Aim of the task — Leaving out pictures, output exactly the lines below from the one that has "What happens with" through the one that has "How does Tyr46→Leu compare?", and nothing else.

Material for this exercise —
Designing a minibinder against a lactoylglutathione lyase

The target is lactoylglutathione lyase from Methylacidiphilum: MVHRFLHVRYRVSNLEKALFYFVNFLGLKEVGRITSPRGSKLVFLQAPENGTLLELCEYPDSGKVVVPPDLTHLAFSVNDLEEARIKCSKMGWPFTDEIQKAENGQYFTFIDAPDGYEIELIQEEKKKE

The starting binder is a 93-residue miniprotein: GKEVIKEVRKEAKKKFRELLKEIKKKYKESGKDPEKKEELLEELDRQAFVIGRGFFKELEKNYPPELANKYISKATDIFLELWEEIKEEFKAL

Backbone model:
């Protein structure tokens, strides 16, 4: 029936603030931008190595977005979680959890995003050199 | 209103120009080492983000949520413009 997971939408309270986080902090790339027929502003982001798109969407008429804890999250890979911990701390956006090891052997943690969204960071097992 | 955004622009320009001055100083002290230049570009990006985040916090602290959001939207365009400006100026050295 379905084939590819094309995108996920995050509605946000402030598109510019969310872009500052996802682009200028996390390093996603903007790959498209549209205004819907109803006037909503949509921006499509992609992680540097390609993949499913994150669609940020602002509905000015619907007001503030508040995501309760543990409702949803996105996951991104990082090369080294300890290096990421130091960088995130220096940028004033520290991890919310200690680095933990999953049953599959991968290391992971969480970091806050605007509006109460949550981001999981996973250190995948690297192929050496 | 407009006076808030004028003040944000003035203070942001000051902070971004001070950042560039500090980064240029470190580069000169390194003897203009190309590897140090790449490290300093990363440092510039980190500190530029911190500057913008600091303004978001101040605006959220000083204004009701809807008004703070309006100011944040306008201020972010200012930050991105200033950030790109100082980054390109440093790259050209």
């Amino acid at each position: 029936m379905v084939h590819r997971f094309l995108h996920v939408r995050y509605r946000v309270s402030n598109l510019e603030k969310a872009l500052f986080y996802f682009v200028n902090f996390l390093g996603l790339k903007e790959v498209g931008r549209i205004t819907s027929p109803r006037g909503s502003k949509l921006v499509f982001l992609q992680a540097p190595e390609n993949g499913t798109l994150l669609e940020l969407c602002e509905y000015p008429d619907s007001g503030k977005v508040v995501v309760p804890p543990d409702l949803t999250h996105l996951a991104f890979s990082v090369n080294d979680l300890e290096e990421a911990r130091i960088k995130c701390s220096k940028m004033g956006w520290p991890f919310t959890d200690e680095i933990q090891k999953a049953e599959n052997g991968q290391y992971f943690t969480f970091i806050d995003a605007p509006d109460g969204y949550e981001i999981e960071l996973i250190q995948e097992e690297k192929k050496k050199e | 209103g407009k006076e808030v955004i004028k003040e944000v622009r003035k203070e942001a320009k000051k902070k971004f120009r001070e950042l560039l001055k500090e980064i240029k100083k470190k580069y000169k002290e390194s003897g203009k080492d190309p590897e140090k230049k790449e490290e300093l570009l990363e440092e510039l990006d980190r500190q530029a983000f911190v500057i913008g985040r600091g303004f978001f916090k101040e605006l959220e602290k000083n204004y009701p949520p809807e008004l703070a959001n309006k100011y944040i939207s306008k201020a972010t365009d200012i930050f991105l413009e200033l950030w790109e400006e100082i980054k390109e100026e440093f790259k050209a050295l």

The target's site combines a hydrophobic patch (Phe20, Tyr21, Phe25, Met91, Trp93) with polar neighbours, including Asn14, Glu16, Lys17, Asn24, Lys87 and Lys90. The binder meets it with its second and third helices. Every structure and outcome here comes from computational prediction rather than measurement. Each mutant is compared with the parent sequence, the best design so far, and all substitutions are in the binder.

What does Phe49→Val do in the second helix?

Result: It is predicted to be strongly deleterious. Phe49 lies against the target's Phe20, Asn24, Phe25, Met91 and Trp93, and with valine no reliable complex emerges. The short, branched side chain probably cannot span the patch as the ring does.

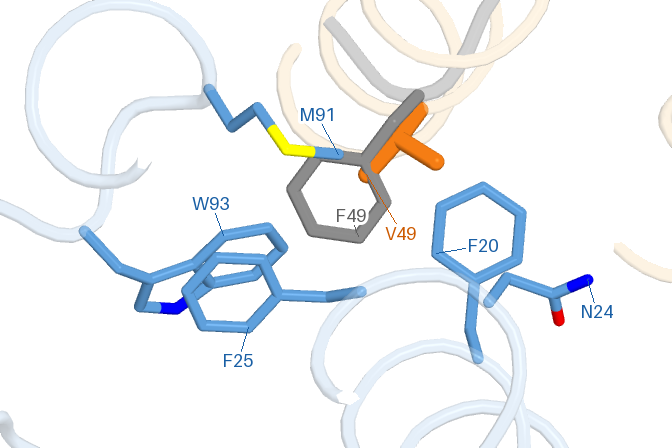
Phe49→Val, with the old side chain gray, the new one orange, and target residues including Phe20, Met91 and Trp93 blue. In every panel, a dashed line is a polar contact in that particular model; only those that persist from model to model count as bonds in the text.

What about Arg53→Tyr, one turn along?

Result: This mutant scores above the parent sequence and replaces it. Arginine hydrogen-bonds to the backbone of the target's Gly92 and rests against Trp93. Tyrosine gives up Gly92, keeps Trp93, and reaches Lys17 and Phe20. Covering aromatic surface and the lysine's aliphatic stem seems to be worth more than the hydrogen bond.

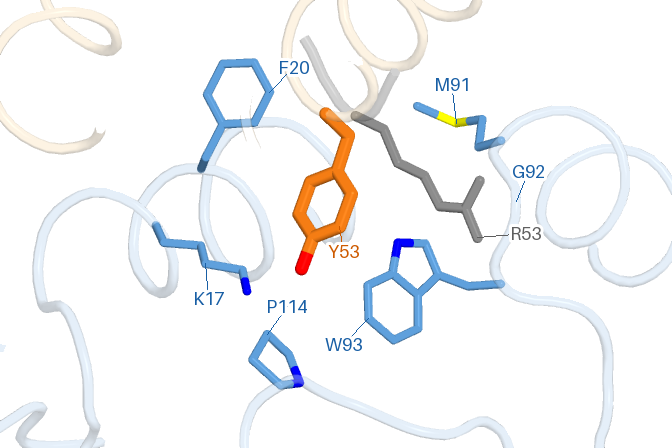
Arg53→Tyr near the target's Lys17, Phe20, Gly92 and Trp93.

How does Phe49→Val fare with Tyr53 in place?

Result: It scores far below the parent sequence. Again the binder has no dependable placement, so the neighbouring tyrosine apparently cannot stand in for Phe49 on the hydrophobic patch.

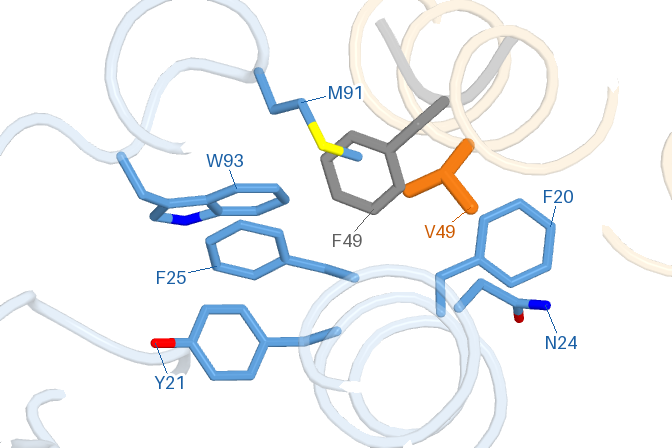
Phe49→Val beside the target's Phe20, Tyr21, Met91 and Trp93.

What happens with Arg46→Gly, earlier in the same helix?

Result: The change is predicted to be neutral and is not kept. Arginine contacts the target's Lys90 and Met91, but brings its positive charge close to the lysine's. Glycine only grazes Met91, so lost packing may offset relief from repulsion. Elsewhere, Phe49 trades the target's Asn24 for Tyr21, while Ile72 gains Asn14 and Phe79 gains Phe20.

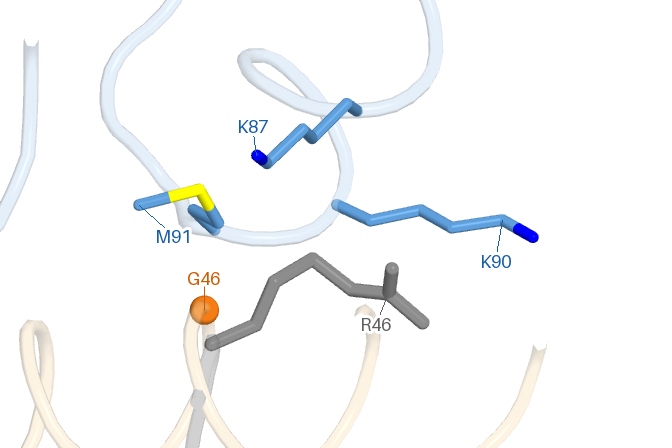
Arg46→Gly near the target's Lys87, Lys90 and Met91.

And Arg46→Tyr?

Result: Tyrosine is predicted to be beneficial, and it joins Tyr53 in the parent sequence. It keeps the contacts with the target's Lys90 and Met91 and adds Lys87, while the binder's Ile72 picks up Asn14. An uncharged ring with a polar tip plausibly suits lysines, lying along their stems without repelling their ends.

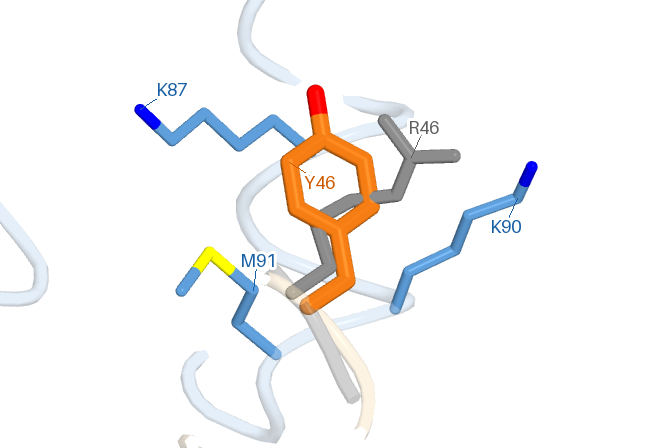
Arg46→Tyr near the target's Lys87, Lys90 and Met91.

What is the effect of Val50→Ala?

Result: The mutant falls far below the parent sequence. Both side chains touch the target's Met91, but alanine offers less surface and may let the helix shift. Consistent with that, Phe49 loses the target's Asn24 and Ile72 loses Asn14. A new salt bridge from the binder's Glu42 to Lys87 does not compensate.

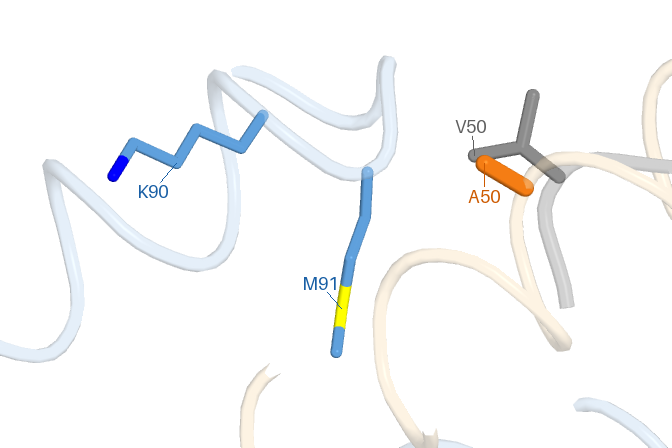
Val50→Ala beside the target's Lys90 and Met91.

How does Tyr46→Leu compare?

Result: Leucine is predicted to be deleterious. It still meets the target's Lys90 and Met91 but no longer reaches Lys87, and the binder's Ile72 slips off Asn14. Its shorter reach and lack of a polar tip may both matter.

Task response —
What happens with Arg46→Gly, earlier in the same helix?

Result: The change is predicted to be neutral and is not kept. Arginine contacts the target's Lys90 and Met91, but brings its positive charge close to the lysine's. Glycine only grazes Met91, so lost packing may offset relief from repulsion. Elsewhere, Phe49 trades the target's Asn24 for Tyr21, while Ile72 gains Asn14 and Phe79 gains Phe20.

Arg46→Gly near the target's Lys87, Lys90 and Met91.

And Arg46→Tyr?

Result: Tyrosine is predicted to be beneficial, and it joins Tyr53 in the parent sequence. It keeps the contacts with the target's Lys90 and Met91 and adds Lys87, while the binder's Ile72 picks up Asn14. An uncharged ring with a polar tip plausibly suits lysines, lying along their stems without repelling their ends.

Arg46→Tyr near the target's Lys87, Lys90 and Met91.

What is the effect of Val50→Ala?

Result: The mutant falls far below the parent sequence. Both side chains touch the target's Met91, but alanine offers less surface and may let the helix shift. Consistent with that, Phe49 loses the target's Asn24 and Ile72 loses Asn14. A new salt bridge from the binder's Glu42 to Lys87 does not compensate.

Val50→Ala beside the target's Lys90 and Met91.

How does Tyr46→Leu compare?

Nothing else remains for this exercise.